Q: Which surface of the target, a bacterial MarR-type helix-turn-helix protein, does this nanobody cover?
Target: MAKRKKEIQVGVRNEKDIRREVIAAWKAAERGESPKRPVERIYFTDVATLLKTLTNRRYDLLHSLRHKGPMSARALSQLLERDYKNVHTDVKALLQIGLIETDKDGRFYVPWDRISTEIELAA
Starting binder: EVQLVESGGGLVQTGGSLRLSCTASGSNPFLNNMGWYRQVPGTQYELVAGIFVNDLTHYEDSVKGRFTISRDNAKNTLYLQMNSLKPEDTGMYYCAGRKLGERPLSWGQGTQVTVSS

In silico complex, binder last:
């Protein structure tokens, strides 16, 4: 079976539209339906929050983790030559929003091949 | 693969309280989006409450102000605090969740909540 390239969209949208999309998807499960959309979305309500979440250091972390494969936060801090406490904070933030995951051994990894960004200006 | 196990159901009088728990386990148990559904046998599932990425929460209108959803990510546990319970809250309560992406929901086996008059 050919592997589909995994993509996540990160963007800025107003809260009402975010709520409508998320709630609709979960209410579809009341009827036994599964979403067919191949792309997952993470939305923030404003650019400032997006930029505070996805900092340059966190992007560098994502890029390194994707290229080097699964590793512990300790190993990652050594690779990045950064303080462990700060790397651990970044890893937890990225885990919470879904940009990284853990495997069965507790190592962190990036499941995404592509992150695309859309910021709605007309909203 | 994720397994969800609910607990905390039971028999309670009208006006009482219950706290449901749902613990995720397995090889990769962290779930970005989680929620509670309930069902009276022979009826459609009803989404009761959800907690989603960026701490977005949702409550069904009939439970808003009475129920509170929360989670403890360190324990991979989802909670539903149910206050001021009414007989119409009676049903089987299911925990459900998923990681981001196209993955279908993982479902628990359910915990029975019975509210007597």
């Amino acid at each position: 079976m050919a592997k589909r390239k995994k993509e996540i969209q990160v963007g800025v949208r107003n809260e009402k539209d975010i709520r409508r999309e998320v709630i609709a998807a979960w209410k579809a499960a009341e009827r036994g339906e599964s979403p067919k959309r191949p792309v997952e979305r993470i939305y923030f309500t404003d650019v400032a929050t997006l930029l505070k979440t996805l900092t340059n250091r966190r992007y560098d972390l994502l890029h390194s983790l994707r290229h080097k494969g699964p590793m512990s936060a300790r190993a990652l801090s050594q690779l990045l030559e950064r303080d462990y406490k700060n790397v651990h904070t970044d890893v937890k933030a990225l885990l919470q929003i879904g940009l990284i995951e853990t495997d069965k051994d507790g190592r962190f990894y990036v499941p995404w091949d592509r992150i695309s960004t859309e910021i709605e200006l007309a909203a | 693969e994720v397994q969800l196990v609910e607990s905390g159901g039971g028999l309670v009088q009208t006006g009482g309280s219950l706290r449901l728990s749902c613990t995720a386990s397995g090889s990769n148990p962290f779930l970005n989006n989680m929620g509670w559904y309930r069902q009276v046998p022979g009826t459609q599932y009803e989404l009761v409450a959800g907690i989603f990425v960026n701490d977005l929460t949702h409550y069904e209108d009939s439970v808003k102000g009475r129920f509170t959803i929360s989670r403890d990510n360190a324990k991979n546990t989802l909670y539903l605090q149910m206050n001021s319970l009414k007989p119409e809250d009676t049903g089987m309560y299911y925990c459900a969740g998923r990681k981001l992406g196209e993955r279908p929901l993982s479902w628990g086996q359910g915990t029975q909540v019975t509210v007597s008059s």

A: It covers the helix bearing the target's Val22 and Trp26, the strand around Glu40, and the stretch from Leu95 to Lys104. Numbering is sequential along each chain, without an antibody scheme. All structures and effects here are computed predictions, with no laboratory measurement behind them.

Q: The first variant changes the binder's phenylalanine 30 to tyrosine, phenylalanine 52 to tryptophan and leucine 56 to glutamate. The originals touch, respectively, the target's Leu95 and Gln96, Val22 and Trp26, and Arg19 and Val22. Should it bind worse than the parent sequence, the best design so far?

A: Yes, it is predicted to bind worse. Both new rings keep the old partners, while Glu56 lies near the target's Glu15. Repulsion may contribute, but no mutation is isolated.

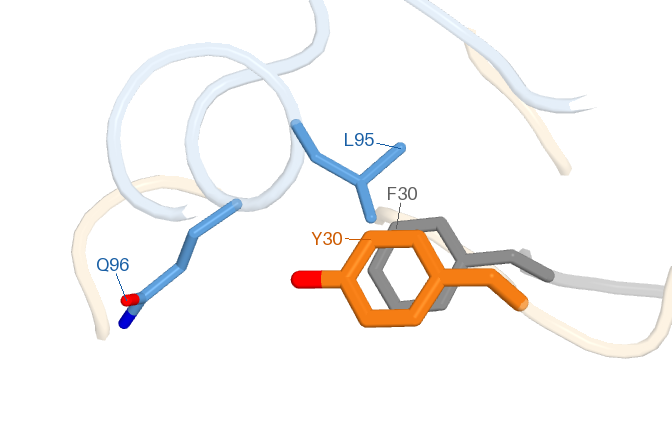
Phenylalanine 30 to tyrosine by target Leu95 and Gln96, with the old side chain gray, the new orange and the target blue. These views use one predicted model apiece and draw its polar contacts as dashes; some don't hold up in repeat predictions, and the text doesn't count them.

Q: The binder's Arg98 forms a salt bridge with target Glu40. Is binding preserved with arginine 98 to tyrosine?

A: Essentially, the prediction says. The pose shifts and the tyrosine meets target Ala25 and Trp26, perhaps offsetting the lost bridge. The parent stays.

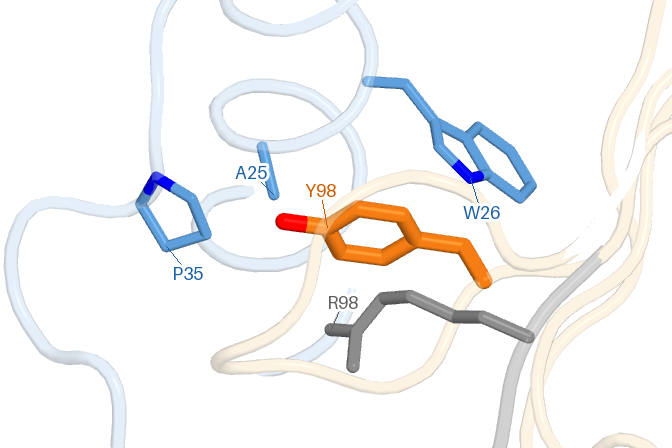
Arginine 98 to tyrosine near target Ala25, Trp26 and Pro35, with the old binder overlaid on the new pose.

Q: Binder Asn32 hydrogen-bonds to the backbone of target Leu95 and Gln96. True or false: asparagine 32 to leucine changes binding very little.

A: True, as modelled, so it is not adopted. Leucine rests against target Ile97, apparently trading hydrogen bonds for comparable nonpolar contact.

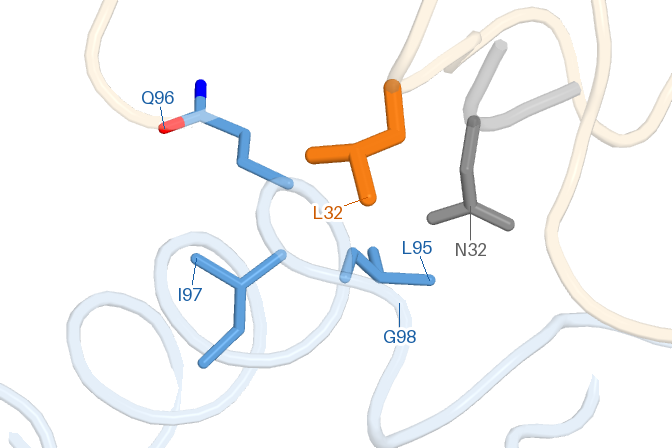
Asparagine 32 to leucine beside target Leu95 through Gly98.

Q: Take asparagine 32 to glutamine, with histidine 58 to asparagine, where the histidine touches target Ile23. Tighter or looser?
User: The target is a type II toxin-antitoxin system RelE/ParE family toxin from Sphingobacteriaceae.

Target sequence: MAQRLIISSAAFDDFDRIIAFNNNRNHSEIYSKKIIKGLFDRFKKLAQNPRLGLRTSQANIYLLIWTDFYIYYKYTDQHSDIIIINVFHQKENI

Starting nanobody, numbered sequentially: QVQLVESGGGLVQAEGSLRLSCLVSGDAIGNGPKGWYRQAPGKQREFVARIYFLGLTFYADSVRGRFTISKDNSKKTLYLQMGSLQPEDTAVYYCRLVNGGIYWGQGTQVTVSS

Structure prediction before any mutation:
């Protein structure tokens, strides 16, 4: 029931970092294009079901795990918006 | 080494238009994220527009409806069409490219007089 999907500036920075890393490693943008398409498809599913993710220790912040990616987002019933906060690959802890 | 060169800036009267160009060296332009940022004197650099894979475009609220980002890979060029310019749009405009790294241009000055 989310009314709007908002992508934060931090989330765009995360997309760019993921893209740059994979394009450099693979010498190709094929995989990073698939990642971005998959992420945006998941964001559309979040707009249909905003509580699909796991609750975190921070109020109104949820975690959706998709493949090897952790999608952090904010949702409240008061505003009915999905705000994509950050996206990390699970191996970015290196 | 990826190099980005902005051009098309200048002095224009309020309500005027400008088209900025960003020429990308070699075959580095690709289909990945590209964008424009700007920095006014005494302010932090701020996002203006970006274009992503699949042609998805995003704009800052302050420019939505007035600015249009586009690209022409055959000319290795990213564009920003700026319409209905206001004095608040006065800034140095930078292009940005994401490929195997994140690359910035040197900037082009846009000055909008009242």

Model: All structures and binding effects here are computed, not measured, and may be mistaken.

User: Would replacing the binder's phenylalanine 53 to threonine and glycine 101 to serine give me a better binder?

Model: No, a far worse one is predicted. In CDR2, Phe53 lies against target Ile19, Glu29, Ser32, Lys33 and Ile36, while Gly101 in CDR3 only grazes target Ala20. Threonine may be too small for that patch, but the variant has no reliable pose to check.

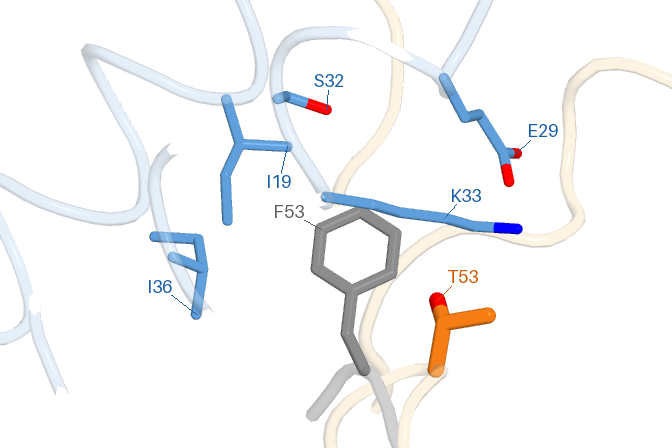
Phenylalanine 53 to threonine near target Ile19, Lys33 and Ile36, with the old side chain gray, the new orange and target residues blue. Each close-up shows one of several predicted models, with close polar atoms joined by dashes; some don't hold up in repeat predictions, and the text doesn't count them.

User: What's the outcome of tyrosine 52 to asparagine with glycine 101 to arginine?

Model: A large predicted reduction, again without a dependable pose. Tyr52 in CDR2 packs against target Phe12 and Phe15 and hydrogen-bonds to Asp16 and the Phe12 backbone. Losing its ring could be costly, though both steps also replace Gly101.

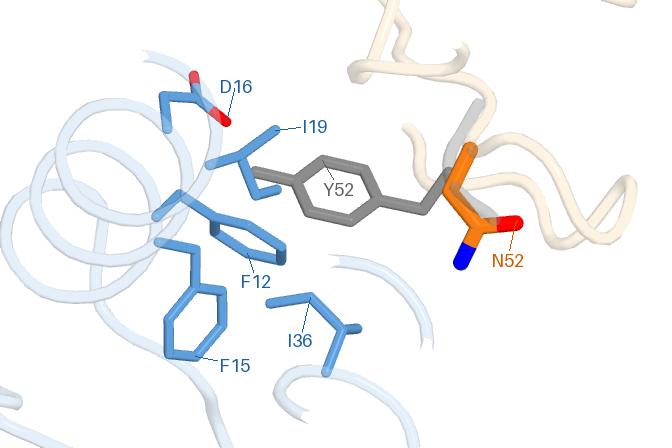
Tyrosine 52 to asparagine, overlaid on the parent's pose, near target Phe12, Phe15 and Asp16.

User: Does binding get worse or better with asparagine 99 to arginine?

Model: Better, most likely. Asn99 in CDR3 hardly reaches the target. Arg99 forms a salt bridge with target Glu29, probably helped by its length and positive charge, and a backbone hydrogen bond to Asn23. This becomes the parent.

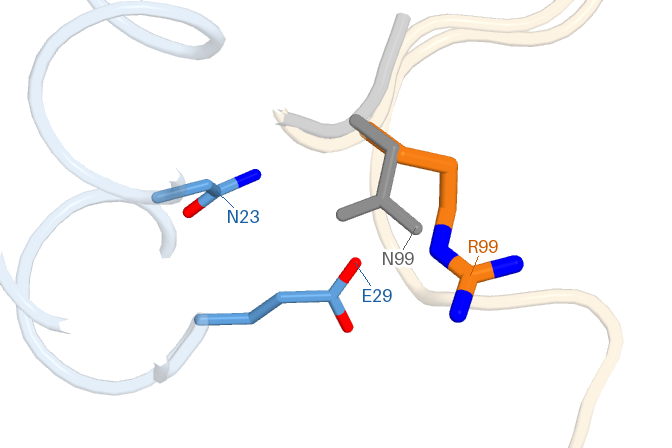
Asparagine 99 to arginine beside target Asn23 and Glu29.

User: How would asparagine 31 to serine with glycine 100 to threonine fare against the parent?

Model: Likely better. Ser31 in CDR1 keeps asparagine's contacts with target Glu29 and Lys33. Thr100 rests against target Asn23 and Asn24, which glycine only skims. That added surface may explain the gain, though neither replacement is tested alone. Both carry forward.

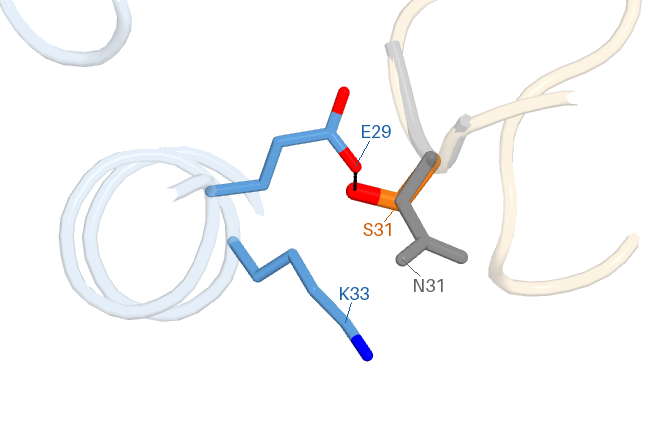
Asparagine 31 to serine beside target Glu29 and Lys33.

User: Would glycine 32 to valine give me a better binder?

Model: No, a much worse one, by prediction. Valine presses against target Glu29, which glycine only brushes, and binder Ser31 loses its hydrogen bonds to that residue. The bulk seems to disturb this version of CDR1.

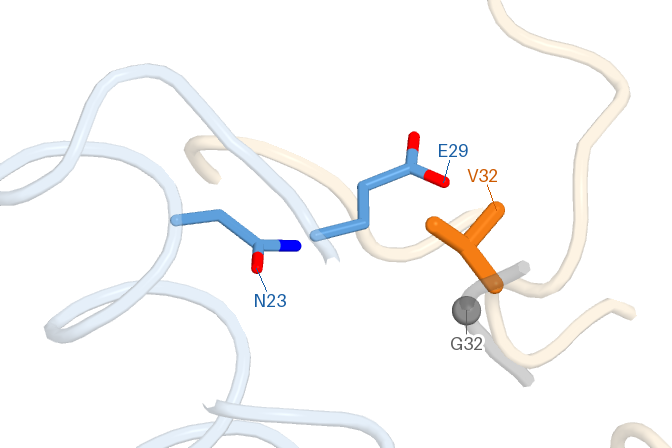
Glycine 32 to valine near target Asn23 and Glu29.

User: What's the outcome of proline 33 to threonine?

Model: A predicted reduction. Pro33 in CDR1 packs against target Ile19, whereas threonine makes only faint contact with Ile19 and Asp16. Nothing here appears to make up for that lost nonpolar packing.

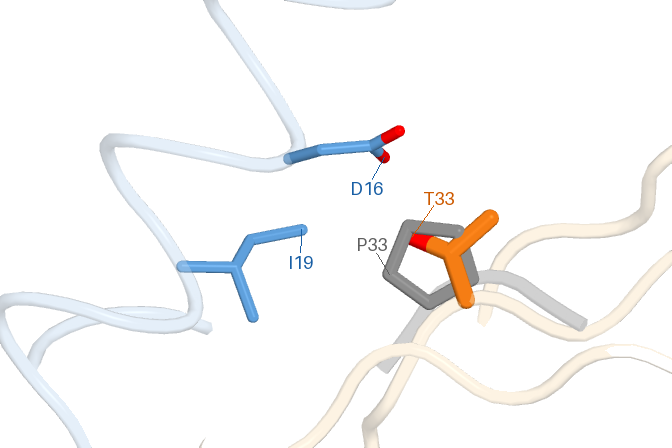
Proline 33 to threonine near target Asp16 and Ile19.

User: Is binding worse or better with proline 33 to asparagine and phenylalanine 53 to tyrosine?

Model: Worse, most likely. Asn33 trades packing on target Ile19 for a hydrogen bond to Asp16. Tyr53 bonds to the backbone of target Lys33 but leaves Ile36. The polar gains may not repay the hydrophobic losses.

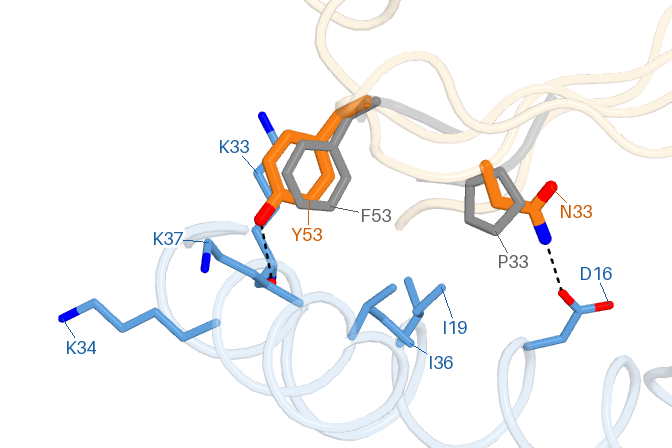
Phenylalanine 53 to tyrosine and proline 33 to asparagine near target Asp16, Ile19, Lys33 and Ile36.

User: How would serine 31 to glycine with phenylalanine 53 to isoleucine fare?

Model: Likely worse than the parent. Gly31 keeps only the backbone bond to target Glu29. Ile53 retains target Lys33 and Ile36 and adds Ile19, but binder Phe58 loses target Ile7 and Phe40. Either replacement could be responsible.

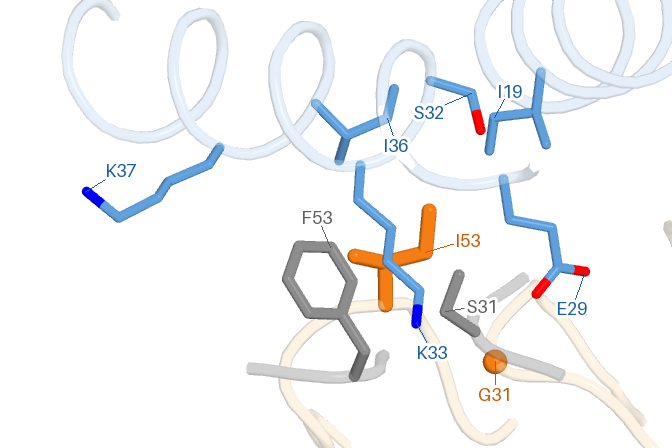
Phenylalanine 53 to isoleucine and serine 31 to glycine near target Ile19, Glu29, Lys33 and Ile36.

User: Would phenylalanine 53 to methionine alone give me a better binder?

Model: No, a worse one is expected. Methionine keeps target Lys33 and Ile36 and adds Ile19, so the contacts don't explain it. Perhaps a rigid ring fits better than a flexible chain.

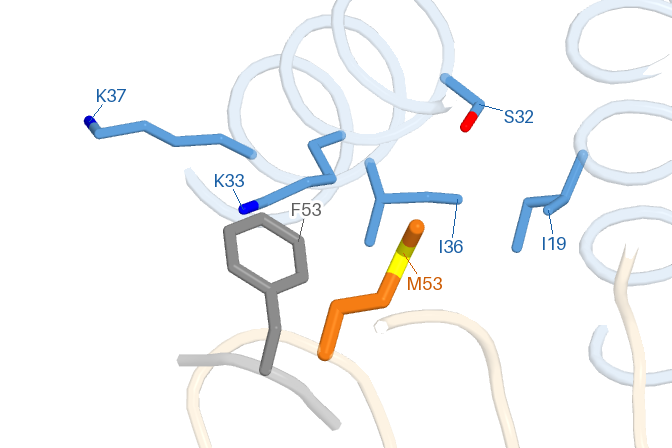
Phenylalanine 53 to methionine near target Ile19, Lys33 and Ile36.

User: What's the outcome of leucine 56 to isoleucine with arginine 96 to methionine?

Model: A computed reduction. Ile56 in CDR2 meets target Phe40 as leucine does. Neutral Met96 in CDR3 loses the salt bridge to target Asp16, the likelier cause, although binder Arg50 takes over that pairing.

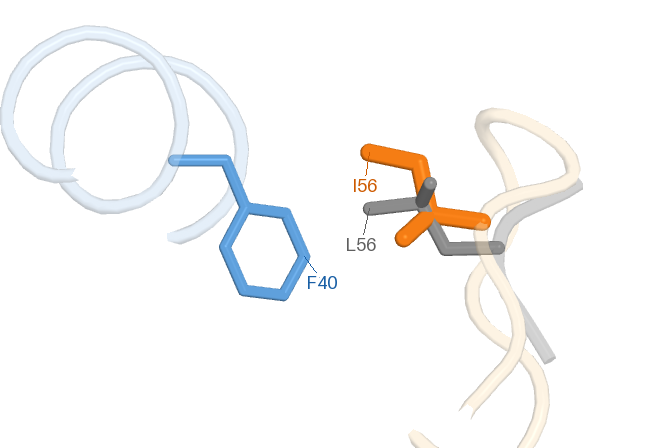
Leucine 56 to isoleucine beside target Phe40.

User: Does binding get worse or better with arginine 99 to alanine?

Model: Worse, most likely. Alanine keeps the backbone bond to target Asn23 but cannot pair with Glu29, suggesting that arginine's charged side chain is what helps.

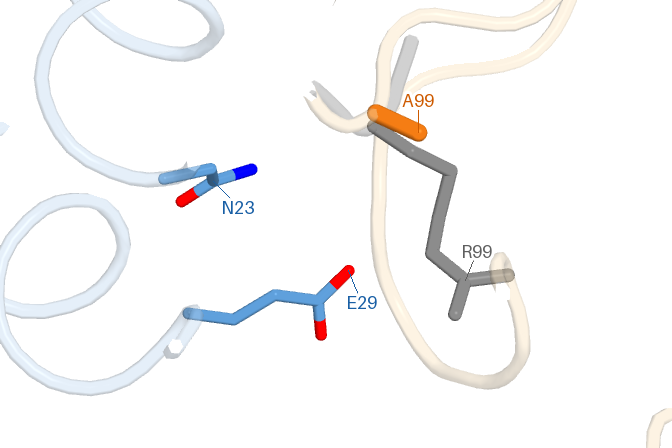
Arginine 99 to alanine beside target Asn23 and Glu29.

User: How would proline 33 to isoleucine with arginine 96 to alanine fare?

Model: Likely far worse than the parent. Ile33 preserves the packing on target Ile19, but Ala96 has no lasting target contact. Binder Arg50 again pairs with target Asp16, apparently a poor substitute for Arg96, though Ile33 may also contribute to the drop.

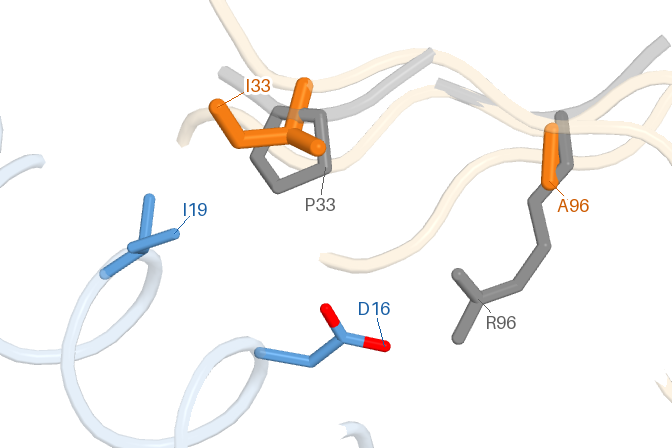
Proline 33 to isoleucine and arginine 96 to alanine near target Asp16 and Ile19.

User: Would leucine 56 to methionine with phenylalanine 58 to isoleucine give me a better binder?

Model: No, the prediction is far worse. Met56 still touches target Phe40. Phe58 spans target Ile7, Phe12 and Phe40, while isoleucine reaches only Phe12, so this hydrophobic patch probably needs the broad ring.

* * * * * * *

**Your instructions**.
Among the lines above, the one with "User: Would phenylalanine" opens the part to repeat and the one with "Model: A computed" closes it; repeat only that part exactly, with no pictures.

**Answer box**.
User: Would phenylalanine 53 to methionine alone give me a better binder?

Model: No, a worse one is expected. Methionine keeps target Lys33 and Ile36 and adds Ile19, so the contacts don't explain it. Perhaps a rigid ring fits better than a flexible chain.

Phenylalanine 53 to methionine near target Ile19, Lys33 and Ile36.

User: What's the outcome of leucine 56 to isoleucine with arginine 96 to methionine?

Model: A computed reduction. Ile56 in CDR2 meets target Phe40 as leucine does. Neutral Met96 in CDR3 loses the salt bridge to target Asp16, the likelier cause, although binder Arg50 takes over that pairing.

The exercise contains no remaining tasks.